§ Task input:
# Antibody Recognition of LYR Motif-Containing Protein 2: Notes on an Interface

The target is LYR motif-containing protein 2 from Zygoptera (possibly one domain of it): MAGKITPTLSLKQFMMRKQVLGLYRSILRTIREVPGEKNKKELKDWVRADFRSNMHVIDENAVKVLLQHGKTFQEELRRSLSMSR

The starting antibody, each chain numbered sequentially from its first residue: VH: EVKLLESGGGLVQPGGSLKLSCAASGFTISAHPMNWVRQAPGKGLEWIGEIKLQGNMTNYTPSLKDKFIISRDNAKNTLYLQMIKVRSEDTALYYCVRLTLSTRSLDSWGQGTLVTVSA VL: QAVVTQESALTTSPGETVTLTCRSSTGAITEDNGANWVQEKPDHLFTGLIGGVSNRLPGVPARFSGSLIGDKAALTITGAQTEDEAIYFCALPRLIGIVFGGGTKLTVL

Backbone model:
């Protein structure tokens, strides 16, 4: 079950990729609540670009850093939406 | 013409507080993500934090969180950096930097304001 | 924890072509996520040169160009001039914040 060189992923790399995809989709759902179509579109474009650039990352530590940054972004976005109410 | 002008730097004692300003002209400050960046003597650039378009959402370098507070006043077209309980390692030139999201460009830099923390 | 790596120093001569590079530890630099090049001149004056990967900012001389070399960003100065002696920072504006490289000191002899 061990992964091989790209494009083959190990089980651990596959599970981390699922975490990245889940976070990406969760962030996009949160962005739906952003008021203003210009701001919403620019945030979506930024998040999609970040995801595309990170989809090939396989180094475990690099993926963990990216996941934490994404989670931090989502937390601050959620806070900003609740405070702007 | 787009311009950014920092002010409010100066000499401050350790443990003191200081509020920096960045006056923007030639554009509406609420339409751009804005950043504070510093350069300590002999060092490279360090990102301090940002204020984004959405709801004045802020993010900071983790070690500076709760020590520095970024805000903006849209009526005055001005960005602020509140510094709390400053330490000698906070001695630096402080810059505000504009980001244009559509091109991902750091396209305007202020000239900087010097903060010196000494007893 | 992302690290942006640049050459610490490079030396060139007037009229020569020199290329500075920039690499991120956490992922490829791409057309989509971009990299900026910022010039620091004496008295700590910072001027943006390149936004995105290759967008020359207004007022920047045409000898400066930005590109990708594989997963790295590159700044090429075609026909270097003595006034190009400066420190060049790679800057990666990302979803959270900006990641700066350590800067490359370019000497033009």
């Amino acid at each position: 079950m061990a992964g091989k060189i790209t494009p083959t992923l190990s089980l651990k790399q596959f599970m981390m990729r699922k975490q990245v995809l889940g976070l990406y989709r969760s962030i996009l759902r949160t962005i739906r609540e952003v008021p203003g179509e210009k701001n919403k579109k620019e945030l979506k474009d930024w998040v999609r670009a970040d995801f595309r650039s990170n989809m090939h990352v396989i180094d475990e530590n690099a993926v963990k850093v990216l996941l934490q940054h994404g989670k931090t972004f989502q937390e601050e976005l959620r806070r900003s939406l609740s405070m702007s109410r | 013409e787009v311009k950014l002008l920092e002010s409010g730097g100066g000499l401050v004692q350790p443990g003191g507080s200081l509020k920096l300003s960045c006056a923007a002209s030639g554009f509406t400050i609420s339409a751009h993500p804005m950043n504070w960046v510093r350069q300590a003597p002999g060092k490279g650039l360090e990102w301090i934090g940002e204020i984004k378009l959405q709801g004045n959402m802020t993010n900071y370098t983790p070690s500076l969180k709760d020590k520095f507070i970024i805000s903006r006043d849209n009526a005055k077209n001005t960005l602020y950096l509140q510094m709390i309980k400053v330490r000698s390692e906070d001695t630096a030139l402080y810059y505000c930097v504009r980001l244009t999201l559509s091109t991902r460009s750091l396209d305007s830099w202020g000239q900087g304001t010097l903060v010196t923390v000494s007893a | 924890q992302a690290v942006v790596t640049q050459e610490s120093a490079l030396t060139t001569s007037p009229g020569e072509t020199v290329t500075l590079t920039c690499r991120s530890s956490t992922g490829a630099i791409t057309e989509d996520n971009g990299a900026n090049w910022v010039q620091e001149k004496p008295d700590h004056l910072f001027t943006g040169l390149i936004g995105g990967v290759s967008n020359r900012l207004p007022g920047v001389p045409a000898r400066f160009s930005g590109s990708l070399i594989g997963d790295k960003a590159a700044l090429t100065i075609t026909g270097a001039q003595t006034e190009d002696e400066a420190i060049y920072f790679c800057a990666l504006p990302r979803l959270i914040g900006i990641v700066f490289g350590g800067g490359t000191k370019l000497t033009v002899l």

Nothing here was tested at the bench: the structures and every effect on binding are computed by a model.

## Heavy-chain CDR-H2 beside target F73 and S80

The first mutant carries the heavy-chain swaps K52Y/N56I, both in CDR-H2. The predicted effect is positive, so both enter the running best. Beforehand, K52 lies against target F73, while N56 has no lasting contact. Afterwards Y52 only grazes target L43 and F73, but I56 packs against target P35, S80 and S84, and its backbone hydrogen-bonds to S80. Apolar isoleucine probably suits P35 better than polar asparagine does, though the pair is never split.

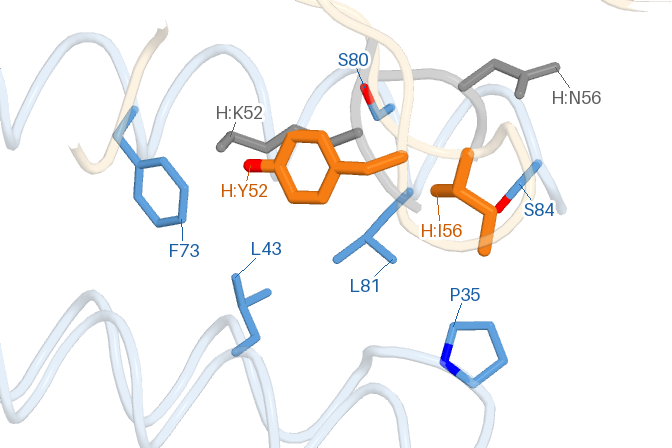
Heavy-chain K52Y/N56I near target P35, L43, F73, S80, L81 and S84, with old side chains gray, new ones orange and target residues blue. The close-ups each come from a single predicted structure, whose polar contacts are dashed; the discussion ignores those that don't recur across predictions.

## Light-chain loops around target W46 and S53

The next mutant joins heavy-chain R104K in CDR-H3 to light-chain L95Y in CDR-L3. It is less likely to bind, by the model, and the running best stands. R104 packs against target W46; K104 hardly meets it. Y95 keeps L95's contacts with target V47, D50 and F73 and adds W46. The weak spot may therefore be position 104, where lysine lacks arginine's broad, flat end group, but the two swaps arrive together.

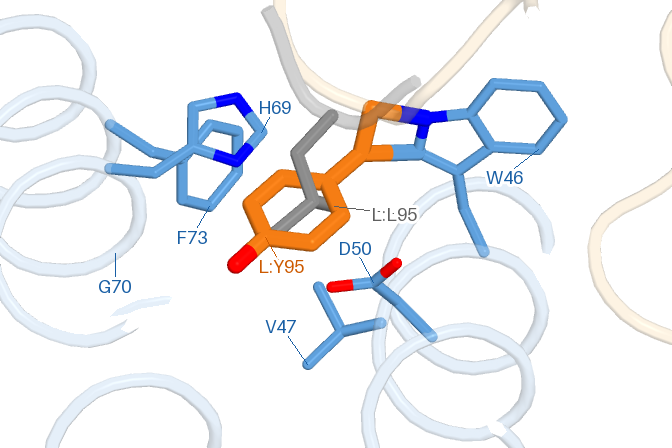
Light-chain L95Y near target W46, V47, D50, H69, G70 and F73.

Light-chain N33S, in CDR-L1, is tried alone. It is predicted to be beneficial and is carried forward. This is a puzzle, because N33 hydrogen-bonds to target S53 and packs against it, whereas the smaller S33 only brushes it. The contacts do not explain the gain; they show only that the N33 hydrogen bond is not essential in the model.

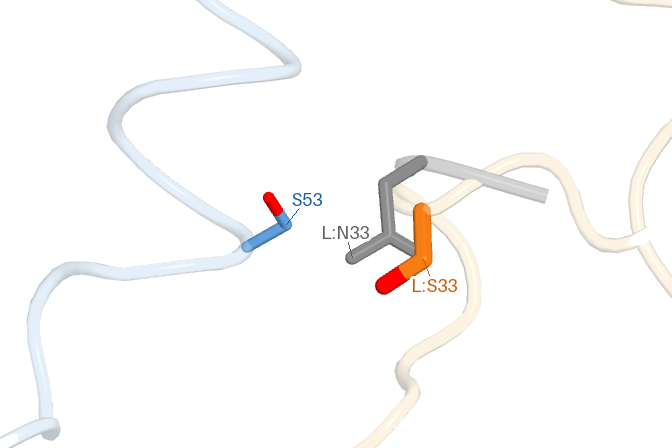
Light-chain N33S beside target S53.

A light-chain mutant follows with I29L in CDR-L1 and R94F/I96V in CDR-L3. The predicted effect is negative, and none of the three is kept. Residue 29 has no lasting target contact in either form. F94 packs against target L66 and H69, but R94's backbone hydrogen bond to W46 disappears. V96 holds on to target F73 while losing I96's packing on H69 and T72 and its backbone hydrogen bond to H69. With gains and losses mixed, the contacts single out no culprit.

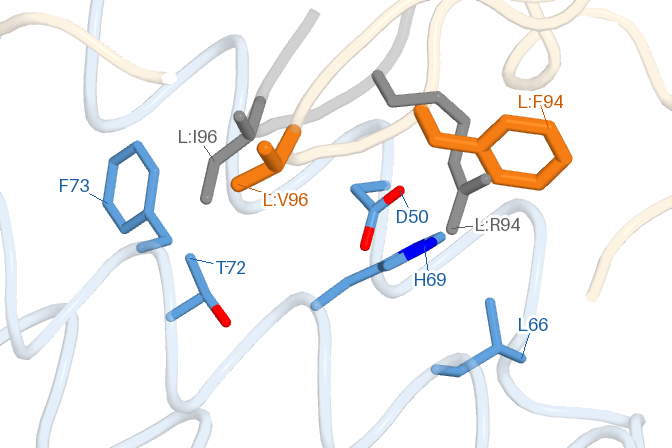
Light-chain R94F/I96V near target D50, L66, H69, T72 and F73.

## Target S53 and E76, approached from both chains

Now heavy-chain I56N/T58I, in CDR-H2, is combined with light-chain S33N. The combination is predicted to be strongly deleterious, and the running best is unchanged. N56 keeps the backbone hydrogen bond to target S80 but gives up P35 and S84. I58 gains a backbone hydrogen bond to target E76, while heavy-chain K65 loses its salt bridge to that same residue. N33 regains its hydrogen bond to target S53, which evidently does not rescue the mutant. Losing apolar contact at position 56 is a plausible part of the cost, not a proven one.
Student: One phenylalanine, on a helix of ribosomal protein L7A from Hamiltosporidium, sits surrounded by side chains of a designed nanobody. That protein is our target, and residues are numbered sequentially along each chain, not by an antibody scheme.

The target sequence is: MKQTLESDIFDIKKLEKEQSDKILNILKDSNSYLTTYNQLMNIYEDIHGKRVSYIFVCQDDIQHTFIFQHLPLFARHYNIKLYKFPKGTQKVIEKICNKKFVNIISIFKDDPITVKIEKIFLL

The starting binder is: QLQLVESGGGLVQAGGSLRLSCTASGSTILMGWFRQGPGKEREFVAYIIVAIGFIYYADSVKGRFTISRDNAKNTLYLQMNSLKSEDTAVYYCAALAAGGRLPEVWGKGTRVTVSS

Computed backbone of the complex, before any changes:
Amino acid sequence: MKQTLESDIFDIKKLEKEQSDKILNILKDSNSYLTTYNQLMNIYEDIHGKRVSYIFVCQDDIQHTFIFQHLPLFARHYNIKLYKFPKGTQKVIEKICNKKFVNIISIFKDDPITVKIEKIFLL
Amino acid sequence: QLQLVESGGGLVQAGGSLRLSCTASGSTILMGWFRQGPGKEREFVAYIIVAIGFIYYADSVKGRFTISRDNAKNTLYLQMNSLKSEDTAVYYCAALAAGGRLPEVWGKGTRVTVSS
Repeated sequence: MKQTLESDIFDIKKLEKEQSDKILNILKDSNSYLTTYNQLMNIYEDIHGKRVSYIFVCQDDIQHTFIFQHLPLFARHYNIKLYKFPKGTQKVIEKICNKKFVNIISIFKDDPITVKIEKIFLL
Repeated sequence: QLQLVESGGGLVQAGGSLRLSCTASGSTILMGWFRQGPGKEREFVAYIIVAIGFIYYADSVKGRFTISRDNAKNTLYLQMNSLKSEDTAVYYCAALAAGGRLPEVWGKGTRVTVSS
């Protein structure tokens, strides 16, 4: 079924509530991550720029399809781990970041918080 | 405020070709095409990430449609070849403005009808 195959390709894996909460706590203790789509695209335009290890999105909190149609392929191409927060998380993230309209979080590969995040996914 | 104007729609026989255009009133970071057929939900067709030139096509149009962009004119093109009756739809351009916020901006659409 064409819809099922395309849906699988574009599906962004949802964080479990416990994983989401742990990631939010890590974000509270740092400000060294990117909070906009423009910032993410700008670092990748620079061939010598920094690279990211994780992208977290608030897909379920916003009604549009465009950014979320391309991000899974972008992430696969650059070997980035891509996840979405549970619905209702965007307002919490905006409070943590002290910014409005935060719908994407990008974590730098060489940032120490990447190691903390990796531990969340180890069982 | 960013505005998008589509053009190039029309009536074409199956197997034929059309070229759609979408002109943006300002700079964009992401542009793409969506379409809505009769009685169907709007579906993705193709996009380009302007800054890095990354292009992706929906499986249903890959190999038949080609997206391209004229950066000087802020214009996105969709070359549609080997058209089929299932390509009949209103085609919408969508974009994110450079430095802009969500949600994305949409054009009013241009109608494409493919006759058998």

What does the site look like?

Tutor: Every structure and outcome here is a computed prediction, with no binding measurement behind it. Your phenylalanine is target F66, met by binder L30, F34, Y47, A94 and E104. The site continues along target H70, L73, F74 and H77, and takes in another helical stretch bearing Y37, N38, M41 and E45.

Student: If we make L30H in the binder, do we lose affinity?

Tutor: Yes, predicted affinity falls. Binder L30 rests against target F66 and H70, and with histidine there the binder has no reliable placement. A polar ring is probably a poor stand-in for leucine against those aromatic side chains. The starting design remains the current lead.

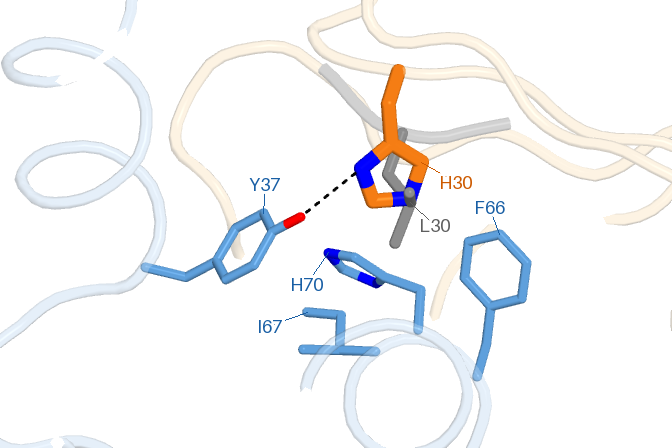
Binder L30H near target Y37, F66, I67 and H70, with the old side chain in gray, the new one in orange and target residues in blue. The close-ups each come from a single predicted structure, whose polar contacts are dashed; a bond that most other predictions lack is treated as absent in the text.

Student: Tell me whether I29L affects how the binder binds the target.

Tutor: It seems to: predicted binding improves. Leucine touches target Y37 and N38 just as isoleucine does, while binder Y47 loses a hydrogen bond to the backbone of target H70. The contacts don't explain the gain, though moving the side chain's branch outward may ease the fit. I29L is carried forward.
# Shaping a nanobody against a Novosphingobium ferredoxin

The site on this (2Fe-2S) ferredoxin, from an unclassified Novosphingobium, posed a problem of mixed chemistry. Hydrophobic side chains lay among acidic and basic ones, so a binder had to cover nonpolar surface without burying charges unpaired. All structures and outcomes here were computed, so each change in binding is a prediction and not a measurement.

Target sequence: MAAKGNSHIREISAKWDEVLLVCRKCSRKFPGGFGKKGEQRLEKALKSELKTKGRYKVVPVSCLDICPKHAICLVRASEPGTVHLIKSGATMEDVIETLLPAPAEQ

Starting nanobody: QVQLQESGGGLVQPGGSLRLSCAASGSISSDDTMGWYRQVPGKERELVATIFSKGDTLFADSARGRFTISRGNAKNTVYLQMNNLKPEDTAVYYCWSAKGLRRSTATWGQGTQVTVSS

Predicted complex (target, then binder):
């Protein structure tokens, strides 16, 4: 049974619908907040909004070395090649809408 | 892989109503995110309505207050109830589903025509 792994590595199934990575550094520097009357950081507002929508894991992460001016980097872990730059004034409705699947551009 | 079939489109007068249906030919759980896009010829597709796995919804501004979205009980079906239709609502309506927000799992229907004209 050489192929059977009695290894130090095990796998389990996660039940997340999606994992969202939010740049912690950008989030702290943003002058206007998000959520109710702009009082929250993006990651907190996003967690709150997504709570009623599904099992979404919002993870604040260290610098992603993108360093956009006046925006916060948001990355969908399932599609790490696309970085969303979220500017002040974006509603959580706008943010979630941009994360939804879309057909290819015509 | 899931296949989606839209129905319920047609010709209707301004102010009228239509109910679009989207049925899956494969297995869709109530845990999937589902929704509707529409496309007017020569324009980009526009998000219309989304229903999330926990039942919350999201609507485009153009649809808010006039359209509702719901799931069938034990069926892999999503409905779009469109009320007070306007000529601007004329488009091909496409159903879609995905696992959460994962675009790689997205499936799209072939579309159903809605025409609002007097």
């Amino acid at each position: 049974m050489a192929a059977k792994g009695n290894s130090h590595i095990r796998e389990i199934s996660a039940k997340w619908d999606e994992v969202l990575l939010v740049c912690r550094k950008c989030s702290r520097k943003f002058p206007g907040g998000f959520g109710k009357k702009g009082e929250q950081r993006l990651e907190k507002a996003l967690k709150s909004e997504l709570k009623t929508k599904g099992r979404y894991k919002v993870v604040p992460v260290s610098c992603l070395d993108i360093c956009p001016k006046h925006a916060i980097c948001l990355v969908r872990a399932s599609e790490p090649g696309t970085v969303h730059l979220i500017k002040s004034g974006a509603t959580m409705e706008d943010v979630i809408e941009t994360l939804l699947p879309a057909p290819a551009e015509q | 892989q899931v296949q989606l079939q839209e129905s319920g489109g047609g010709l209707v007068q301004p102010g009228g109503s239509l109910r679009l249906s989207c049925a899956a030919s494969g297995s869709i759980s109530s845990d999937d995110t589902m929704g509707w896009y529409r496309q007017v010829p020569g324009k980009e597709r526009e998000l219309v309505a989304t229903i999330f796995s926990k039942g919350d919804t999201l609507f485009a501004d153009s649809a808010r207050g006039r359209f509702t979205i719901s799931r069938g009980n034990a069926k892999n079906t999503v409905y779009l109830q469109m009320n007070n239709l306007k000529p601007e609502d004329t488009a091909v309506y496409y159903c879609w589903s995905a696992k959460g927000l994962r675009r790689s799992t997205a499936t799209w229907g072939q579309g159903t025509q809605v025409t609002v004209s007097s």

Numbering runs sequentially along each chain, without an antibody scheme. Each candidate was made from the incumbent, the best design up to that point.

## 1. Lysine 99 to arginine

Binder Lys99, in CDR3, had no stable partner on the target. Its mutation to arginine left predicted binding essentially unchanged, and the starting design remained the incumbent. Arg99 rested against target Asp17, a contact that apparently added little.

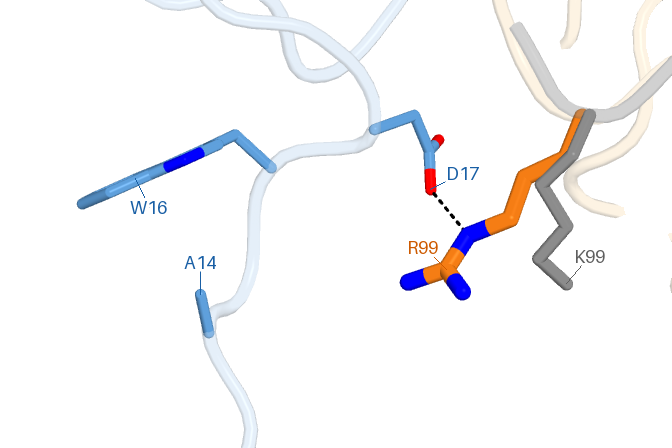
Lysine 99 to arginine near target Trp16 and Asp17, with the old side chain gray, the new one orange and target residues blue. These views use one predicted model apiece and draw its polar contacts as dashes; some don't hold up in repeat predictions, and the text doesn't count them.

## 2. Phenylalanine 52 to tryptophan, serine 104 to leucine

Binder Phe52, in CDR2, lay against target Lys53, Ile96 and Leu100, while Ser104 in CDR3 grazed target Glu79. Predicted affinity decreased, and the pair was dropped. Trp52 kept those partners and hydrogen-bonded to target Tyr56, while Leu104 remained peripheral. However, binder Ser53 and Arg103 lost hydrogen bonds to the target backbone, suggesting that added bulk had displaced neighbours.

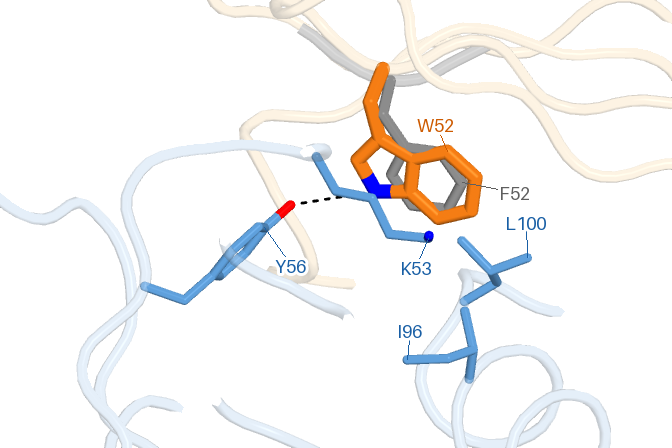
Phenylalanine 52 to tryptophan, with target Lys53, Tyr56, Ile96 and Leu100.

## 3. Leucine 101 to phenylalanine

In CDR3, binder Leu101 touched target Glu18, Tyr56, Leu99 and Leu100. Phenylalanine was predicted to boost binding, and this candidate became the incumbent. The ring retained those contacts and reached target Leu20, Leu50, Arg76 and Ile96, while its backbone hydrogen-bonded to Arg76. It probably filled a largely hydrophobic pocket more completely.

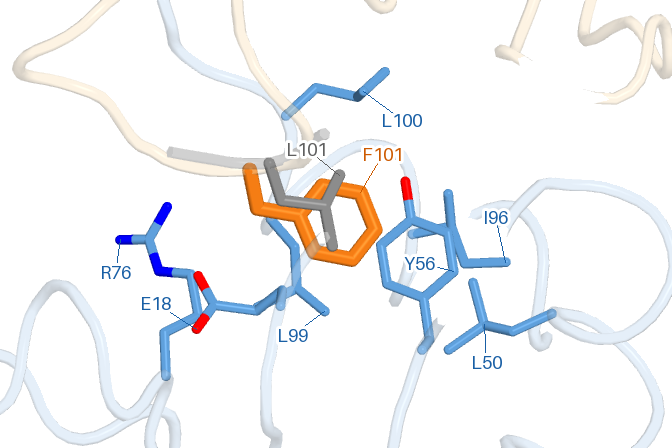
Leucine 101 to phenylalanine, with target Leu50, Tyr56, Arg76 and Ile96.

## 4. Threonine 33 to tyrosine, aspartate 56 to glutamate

§ What to work on: Some lines of the listing may include the string "sequence". Tally them and report only the total.

§ Response area: 6